> Record extracts
——————————
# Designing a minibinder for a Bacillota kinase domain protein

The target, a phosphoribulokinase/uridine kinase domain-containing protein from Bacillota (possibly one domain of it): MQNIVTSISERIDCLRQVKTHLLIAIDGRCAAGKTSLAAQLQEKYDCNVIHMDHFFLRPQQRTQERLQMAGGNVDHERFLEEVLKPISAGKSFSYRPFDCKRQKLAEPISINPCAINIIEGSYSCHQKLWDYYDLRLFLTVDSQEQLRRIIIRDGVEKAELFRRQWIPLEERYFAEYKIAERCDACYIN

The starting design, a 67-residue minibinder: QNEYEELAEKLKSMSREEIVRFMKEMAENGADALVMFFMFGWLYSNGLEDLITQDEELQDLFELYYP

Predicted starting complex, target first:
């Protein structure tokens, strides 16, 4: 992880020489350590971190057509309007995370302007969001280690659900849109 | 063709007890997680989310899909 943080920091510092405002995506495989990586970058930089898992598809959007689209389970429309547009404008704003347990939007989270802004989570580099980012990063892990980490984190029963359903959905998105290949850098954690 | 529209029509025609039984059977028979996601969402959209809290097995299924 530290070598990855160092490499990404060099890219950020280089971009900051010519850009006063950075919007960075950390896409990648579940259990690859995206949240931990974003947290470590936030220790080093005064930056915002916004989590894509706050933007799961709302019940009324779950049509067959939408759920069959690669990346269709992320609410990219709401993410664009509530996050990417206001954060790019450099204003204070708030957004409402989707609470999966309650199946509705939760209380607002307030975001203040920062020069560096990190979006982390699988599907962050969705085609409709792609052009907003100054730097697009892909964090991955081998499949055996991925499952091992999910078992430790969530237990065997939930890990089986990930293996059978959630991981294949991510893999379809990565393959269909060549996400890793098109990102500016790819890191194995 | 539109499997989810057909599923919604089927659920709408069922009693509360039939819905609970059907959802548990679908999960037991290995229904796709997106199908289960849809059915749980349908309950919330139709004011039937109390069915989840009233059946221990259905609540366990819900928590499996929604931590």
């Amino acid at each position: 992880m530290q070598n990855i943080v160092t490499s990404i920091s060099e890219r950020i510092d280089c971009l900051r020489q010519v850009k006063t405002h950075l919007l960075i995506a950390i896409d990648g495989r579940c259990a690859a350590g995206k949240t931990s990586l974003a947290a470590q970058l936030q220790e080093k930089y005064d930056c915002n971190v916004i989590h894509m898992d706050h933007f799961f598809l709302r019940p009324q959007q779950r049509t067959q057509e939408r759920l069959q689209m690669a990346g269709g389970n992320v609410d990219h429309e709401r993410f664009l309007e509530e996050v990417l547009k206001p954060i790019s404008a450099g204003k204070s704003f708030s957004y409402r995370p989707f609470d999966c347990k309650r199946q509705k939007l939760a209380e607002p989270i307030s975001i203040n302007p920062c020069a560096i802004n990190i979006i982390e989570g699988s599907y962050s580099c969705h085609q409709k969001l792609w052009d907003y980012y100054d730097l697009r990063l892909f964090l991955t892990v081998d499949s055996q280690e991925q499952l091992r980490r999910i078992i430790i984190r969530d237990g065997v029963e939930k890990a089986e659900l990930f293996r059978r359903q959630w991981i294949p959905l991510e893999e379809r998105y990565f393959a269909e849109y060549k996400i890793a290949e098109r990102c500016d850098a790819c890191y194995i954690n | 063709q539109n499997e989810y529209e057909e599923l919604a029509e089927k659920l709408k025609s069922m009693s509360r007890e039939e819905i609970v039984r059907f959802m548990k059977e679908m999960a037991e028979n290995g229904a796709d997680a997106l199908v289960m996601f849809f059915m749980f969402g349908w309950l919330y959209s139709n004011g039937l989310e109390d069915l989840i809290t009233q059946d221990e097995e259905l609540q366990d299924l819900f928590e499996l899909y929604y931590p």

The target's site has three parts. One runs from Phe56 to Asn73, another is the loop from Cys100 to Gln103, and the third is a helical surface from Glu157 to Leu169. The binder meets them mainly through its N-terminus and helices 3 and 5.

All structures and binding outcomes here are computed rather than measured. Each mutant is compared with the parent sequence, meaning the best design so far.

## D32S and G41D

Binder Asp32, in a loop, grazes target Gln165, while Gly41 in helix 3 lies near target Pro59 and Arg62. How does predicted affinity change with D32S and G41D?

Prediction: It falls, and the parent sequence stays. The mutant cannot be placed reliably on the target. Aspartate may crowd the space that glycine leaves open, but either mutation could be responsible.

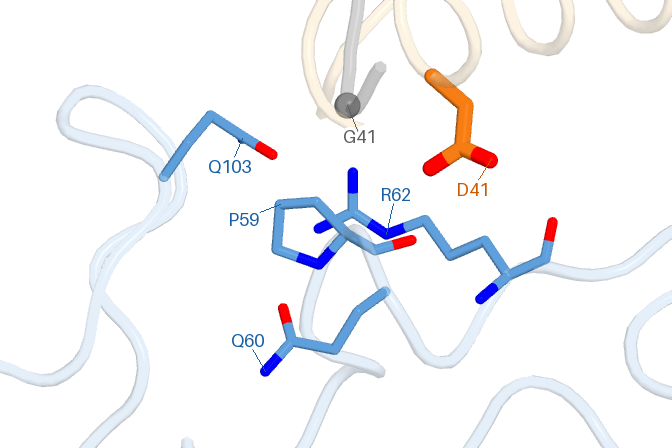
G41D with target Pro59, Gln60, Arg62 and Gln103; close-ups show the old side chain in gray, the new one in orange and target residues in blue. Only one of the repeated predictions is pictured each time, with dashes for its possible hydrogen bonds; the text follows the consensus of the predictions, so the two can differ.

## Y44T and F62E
——————————
> Work task
Within the listing above, give again exactly every line from the line with "The starting design, a" through the line with "Predicted starting complex, target", both included, and no other line.

> The completed task
The starting design, a 67-residue minibinder: QNEYEELAEKLKSMSREEIVRFMKEMAENGADALVMFFMFGWLYSNGLEDLITQDEELQDLFELYYP

Predicted starting complex, target first:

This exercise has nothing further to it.